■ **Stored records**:

*** Begin section ***

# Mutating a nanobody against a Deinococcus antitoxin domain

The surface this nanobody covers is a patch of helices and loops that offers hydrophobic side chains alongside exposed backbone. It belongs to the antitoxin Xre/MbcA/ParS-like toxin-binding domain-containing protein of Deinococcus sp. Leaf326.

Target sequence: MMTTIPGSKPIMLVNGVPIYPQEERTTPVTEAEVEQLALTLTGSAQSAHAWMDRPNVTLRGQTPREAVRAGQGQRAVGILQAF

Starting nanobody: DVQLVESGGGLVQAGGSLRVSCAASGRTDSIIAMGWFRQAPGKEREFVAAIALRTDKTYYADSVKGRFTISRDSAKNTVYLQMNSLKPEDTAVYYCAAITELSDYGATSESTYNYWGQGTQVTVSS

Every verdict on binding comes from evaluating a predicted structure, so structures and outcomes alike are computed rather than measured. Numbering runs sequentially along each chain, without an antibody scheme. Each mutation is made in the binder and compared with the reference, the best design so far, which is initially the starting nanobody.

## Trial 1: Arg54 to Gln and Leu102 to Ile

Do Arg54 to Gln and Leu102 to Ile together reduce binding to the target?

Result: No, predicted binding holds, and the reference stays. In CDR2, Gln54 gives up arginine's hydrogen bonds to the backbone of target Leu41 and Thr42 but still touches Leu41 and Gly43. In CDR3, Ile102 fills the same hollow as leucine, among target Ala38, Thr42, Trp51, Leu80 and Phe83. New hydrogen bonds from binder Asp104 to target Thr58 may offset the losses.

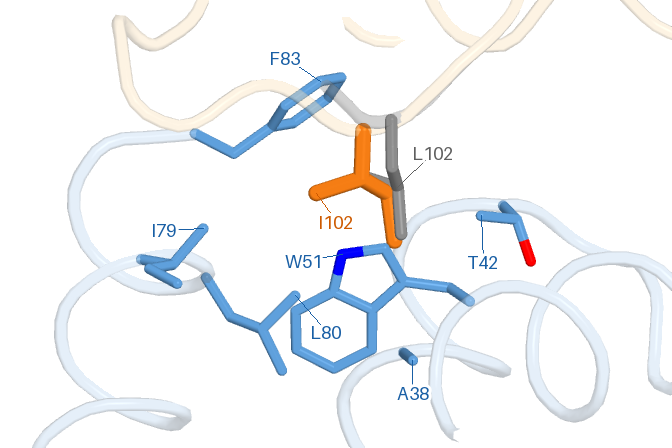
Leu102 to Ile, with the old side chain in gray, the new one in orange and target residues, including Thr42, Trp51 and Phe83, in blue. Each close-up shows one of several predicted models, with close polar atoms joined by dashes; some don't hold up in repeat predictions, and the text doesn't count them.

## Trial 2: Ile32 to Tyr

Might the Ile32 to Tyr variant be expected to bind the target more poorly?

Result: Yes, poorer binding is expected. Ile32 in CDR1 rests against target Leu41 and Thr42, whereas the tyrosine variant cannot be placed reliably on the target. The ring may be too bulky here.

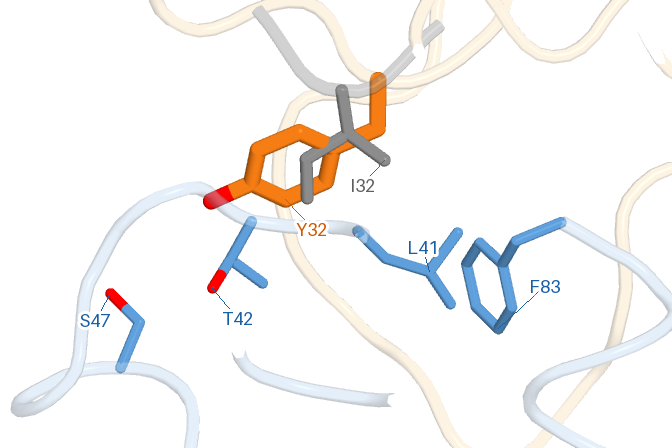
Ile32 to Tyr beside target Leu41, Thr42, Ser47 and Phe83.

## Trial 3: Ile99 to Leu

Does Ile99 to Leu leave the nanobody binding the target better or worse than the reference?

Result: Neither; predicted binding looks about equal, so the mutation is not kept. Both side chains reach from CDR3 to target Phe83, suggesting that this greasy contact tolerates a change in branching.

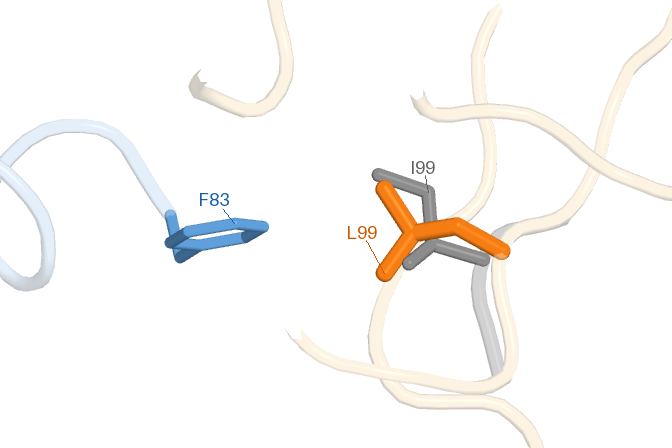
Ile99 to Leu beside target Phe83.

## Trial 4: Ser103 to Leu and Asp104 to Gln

*** End section ***
*** Begin section ***

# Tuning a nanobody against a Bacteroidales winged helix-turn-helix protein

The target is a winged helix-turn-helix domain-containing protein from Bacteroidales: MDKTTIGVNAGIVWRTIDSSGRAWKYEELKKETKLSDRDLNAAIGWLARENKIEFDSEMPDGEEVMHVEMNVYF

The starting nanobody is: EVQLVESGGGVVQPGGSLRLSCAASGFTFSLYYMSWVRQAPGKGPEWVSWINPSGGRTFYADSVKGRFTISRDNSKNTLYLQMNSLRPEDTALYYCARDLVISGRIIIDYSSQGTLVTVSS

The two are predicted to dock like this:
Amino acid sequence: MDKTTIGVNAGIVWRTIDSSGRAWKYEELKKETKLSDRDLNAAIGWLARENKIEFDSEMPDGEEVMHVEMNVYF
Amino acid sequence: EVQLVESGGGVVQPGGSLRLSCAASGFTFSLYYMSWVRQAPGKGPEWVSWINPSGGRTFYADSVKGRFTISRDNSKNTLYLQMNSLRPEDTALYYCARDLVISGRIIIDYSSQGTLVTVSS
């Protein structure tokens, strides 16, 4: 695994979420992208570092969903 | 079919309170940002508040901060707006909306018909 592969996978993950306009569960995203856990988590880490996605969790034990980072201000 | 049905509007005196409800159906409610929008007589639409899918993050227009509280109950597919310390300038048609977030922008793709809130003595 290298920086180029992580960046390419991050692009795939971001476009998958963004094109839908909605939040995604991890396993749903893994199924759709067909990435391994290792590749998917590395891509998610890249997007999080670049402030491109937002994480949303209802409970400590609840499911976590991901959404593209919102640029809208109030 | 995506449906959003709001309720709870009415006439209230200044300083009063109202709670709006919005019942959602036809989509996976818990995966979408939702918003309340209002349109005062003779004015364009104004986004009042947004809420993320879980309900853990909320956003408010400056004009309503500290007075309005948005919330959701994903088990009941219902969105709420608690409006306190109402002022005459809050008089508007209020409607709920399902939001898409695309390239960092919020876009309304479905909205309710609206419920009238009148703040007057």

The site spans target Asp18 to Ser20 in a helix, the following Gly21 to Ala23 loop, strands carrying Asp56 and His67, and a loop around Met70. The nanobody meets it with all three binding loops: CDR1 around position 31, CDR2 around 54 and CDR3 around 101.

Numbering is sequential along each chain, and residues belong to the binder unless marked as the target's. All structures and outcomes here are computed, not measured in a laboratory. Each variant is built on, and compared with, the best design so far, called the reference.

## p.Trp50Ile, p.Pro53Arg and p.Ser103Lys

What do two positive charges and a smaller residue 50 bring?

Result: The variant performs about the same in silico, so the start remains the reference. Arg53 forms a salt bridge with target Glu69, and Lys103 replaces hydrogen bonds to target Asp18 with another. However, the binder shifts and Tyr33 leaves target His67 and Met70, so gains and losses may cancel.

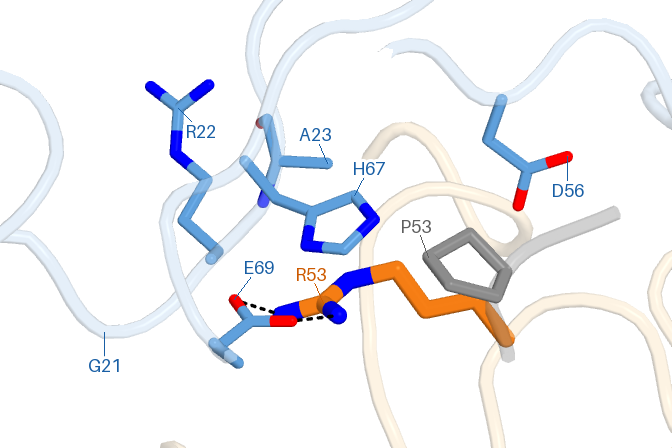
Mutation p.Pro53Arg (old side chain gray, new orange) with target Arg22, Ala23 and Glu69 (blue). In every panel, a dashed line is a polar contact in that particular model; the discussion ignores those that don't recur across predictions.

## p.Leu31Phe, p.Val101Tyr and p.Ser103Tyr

*** End section ***

■ **What you are asked to do**: For the string "hydrogen", filter the data and copy out each line where it occurs.

■ **Your response**:
Result: No, predicted binding holds, and the reference stays. In CDR2, Gln54 gives up arginine's hydrogen bonds to the backbone of target Leu41 and Thr42 but still touches Leu41 and Gly43. In CDR3, Ile102 fills the same hollow as leucine, among target Ala38, Thr42, Trp51, Leu80 and Phe83. New hydrogen bonds from binder Asp104 to target Thr58 may offset the losses.
Result: The variant performs about the same in silico, so the start remains the reference. Arg53 forms a salt bridge with target Glu69, and Lys103 replaces hydrogen bonds to target Asp18 with another. However, the binder shifts and Tyr33 leaves target His67 and Met70, so gains and losses may cancel.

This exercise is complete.